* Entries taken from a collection
+++++

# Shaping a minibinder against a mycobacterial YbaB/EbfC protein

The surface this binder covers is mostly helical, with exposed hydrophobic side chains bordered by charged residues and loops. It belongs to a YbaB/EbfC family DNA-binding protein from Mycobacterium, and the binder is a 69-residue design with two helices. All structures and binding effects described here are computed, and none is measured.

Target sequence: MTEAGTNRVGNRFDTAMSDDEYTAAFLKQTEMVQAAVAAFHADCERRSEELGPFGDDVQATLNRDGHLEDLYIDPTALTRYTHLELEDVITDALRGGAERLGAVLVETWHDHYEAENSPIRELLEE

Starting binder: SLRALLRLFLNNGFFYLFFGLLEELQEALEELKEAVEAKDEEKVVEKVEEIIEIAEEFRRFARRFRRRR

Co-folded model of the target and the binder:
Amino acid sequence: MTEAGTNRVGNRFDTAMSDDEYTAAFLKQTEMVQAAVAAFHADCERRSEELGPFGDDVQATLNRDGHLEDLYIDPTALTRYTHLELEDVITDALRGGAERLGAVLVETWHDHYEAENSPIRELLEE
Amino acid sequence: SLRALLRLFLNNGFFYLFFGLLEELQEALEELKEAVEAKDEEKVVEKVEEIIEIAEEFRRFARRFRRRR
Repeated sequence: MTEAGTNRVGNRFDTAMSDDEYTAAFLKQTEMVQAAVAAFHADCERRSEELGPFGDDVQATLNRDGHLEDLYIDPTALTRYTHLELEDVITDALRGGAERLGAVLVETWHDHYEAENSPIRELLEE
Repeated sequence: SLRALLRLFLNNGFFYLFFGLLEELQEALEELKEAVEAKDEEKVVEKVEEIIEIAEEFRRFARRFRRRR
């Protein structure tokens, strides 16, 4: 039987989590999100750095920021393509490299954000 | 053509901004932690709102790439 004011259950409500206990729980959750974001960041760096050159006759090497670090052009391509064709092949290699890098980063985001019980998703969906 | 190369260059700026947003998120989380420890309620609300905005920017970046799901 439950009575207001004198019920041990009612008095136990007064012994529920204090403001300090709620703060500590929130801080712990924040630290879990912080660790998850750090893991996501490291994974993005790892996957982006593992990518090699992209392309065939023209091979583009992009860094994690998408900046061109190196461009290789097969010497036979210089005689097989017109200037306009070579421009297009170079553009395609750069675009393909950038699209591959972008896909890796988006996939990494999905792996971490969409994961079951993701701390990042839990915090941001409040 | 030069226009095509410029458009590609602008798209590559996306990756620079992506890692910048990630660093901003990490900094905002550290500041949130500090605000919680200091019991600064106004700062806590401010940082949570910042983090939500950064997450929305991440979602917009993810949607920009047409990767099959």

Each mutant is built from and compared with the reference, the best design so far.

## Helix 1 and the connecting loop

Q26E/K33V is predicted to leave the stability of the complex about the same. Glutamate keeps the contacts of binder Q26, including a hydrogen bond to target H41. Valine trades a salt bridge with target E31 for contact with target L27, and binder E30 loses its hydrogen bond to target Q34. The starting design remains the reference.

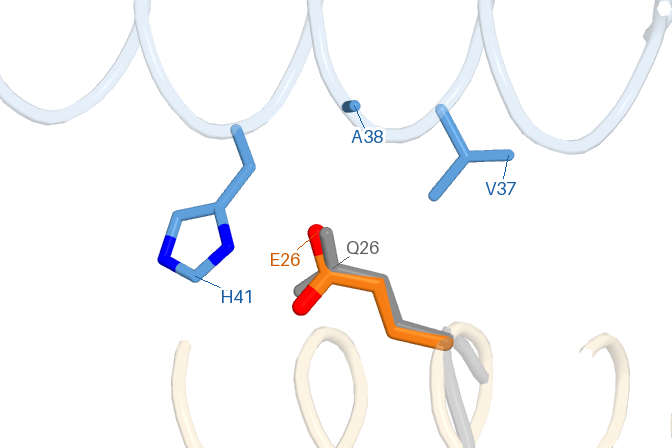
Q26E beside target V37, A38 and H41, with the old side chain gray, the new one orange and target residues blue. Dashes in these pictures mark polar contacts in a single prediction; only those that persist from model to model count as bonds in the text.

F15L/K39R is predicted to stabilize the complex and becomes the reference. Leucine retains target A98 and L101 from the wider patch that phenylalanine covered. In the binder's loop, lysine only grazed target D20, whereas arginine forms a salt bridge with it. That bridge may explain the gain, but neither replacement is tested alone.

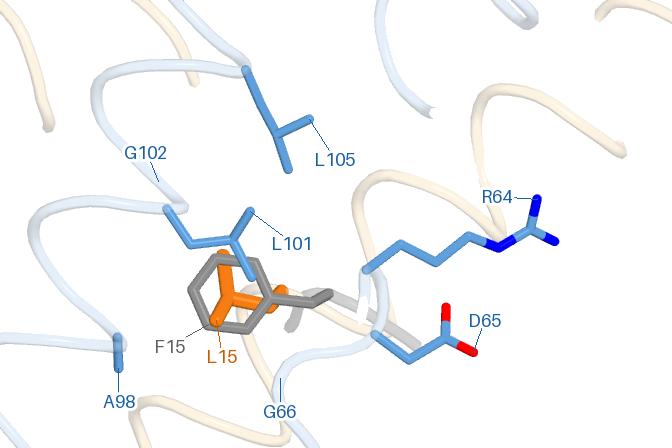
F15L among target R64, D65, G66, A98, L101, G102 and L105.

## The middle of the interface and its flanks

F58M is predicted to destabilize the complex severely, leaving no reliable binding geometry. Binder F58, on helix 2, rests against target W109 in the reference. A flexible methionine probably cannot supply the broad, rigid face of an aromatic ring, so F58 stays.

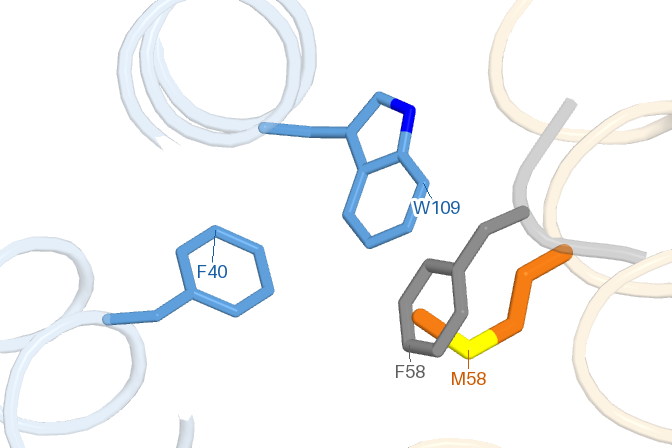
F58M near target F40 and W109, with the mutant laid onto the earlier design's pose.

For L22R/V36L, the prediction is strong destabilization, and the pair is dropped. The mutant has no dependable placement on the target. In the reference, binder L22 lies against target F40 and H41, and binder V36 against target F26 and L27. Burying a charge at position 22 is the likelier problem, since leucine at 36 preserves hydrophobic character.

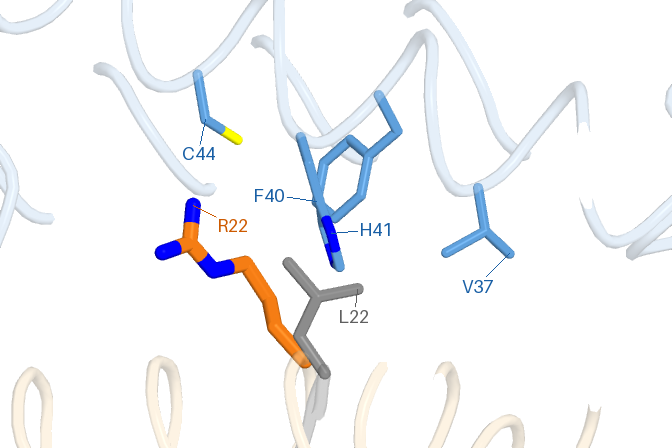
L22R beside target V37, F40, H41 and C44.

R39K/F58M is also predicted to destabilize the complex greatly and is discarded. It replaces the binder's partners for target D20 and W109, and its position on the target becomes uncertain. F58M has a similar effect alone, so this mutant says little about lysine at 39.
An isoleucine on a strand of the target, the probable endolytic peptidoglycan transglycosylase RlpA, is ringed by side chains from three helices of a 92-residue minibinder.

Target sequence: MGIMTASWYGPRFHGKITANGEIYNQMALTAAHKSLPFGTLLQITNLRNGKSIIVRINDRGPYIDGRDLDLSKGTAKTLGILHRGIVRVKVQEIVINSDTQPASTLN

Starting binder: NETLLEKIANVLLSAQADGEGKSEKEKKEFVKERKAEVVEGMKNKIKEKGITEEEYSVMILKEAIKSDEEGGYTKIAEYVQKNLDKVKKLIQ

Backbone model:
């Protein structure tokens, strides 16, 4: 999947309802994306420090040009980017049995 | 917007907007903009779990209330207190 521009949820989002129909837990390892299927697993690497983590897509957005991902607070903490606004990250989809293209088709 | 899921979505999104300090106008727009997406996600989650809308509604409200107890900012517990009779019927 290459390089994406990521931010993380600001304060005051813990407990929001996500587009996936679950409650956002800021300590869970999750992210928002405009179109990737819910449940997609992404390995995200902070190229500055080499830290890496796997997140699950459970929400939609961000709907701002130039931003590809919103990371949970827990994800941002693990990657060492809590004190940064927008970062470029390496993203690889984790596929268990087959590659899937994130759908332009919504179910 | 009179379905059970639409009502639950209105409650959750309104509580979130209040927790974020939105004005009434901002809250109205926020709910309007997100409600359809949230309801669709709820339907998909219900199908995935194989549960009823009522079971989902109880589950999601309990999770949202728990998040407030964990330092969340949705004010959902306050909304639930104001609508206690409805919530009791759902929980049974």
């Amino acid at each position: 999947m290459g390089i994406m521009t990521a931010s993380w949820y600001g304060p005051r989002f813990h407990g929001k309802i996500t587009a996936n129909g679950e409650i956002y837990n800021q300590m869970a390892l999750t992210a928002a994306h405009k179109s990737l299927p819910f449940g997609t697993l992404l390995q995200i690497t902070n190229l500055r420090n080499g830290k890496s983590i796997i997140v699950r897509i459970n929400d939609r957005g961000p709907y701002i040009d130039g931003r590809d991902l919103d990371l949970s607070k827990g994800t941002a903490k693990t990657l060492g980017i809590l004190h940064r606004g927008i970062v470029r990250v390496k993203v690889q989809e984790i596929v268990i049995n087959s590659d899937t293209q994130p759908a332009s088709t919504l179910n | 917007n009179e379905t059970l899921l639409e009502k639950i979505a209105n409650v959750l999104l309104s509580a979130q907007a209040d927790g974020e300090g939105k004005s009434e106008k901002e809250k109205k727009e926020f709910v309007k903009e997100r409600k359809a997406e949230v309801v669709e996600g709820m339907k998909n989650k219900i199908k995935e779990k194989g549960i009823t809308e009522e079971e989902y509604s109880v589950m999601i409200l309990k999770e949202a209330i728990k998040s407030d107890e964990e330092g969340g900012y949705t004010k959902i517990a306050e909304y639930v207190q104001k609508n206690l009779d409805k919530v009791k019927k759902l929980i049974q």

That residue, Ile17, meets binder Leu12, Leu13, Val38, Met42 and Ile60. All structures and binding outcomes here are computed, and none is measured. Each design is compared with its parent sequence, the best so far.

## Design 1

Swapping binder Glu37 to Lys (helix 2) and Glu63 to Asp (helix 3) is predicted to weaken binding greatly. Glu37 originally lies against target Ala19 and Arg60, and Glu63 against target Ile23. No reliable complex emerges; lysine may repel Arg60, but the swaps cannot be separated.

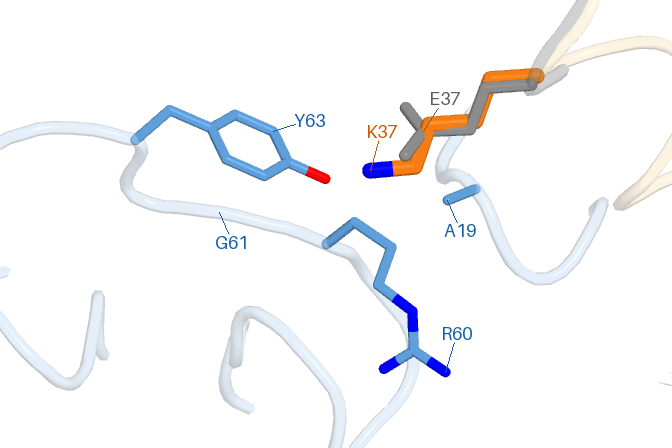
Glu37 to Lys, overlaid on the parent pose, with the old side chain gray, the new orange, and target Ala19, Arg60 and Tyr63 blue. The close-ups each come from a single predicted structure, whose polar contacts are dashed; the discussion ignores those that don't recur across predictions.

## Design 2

+++++

* What is expected
Please report every line in the entries above that holds the string "beside".

* Finished exercise
Q26E beside target V37, A38 and H41, with the old side chain gray, the new one orange and target residues blue. Dashes in these pictures mark polar contacts in a single prediction; only those that persist from model to model count as bonds in the text.
L22R beside target V37, F40, H41 and C44.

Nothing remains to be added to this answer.